- [Requirement]: Leave out the images and repeat every entry below exactly.
┄┄┄┄┄┄
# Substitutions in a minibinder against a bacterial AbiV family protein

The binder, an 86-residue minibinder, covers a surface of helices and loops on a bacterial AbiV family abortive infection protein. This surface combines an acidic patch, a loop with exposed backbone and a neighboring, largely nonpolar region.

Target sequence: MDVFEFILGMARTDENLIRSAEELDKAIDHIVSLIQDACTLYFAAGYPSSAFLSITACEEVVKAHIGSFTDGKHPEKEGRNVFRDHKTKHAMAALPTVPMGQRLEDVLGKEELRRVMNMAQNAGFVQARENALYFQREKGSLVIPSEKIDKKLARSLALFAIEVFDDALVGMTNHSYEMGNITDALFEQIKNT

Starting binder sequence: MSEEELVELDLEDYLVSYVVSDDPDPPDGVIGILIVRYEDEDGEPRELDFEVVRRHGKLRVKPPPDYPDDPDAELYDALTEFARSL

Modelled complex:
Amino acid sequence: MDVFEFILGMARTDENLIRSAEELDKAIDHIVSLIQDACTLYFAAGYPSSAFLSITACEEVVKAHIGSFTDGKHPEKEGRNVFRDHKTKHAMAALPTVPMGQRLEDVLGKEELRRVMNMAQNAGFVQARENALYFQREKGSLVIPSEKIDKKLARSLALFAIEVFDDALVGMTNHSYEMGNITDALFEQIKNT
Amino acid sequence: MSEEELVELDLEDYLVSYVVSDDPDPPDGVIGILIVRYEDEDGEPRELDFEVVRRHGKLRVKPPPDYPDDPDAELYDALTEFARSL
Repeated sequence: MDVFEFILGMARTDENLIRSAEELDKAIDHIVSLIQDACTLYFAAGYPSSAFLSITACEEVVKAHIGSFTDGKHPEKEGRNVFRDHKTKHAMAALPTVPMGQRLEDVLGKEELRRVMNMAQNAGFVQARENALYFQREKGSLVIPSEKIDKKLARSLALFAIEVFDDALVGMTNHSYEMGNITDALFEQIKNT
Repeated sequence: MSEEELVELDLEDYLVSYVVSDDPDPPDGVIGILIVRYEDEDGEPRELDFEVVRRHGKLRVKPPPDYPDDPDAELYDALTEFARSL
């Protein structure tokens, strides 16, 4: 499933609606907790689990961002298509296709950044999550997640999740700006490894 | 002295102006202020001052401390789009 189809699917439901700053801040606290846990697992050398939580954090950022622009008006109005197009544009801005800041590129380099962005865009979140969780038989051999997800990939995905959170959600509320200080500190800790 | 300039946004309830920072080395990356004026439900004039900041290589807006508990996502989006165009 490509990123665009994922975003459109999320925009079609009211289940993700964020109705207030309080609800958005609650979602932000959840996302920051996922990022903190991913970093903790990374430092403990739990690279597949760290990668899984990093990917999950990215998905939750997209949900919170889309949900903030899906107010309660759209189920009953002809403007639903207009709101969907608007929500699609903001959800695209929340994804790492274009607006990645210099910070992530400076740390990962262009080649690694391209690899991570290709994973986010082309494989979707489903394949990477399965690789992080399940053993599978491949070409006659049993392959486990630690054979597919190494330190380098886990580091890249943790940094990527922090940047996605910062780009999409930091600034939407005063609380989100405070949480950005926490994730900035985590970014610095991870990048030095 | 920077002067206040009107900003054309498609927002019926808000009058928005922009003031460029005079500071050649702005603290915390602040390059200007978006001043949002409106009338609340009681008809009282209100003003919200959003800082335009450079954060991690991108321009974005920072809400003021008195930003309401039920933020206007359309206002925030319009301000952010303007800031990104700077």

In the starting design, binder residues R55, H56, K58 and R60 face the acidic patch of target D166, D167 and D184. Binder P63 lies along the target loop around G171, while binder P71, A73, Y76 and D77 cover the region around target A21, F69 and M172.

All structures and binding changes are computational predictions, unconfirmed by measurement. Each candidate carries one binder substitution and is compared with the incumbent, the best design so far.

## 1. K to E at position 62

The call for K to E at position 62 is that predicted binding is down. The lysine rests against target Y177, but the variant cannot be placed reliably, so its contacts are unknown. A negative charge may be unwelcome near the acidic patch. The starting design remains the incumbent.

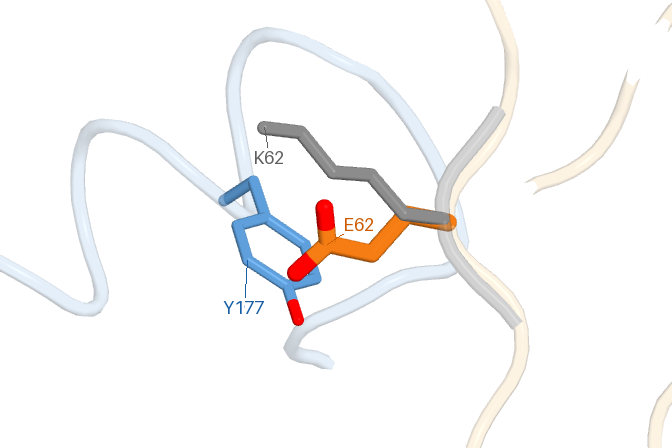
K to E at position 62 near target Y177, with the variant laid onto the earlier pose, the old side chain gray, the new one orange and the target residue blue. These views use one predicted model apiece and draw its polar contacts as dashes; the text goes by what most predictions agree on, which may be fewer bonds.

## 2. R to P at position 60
┄┄┄┄┄┄
- [Task solution]:
# Substitutions in a minibinder against a bacterial AbiV family protein

The binder, an 86-residue minibinder, covers a surface of helices and loops on a bacterial AbiV family abortive infection protein. This surface combines an acidic patch, a loop with exposed backbone and a neighboring, largely nonpolar region.

Target sequence: MDVFEFILGMARTDENLIRSAEELDKAIDHIVSLIQDACTLYFAAGYPSSAFLSITACEEVVKAHIGSFTDGKHPEKEGRNVFRDHKTKHAMAALPTVPMGQRLEDVLGKEELRRVMNMAQNAGFVQARENALYFQREKGSLVIPSEKIDKKLARSLALFAIEVFDDALVGMTNHSYEMGNITDALFEQIKNT

Starting binder sequence: MSEEELVELDLEDYLVSYVVSDDPDPPDGVIGILIVRYEDEDGEPRELDFEVVRRHGKLRVKPPPDYPDDPDAELYDALTEFARSL

Modelled complex:
Amino acid sequence: MDVFEFILGMARTDENLIRSAEELDKAIDHIVSLIQDACTLYFAAGYPSSAFLSITACEEVVKAHIGSFTDGKHPEKEGRNVFRDHKTKHAMAALPTVPMGQRLEDVLGKEELRRVMNMAQNAGFVQARENALYFQREKGSLVIPSEKIDKKLARSLALFAIEVFDDALVGMTNHSYEMGNITDALFEQIKNT
Amino acid sequence: MSEEELVELDLEDYLVSYVVSDDPDPPDGVIGILIVRYEDEDGEPRELDFEVVRRHGKLRVKPPPDYPDDPDAELYDALTEFARSL
Repeated sequence: MDVFEFILGMARTDENLIRSAEELDKAIDHIVSLIQDACTLYFAAGYPSSAFLSITACEEVVKAHIGSFTDGKHPEKEGRNVFRDHKTKHAMAALPTVPMGQRLEDVLGKEELRRVMNMAQNAGFVQARENALYFQREKGSLVIPSEKIDKKLARSLALFAIEVFDDALVGMTNHSYEMGNITDALFEQIKNT
Repeated sequence: MSEEELVELDLEDYLVSYVVSDDPDPPDGVIGILIVRYEDEDGEPRELDFEVVRRHGKLRVKPPPDYPDDPDAELYDALTEFARSL
């Protein structure tokens, strides 16, 4: 499933609606907790689990961002298509296709950044999550997640999740700006490894 | 002295102006202020001052401390789009 189809699917439901700053801040606290846990697992050398939580954090950022622009008006109005197009544009801005800041590129380099962005865009979140969780038989051999997800990939995905959170959600509320200080500190800790 | 300039946004309830920072080395990356004026439900004039900041290589807006508990996502989006165009 490509990123665009994922975003459109999320925009079609009211289940993700964020109705207030309080609800958005609650979602932000959840996302920051996922990022903190991913970093903790990374430092403990739990690279597949760290990668899984990093990917999950990215998905939750997209949900919170889309949900903030899906107010309660759209189920009953002809403007639903207009709101969907608007929500699609903001959800695209929340994804790492274009607006990645210099910070992530400076740390990962262009080649690694391209690899991570290709994973986010082309494989979707489903394949990477399965690789992080399940053993599978491949070409006659049993392959486990630690054979597919190494330190380098886990580091890249943790940094990527922090940047996605910062780009999409930091600034939407005063609380989100405070949480950005926490994730900035985590970014610095991870990048030095 | 920077002067206040009107900003054309498609927002019926808000009058928005922009003031460029005079500071050649702005603290915390602040390059200007978006001043949002409106009338609340009681008809009282209100003003919200959003800082335009450079954060991690991108321009974005920072809400003021008195930003309401039920933020206007359309206002925030319009301000952010303007800031990104700077």

In the starting design, binder residues R55, H56, K58 and R60 face the acidic patch of target D166, D167 and D184. Binder P63 lies along the target loop around G171, while binder P71, A73, Y76 and D77 cover the region around target A21, F69 and M172.

All structures and binding changes are computational predictions, unconfirmed by measurement. Each candidate carries one binder substitution and is compared with the incumbent, the best design so far.

## 1. K to E at position 62

The call for K to E at position 62 is that predicted binding is down. The lysine rests against target Y177, but the variant cannot be placed reliably, so its contacts are unknown. A negative charge may be unwelcome near the acidic patch. The starting design remains the incumbent.

K to E at position 62 near target Y177, with the variant laid onto the earlier pose, the old side chain gray, the new one orange and the target residue blue. These views use one predicted model apiece and draw its polar contacts as dashes; the text goes by what most predictions agree on, which may be fewer bonds.

## 2. R to P at position 60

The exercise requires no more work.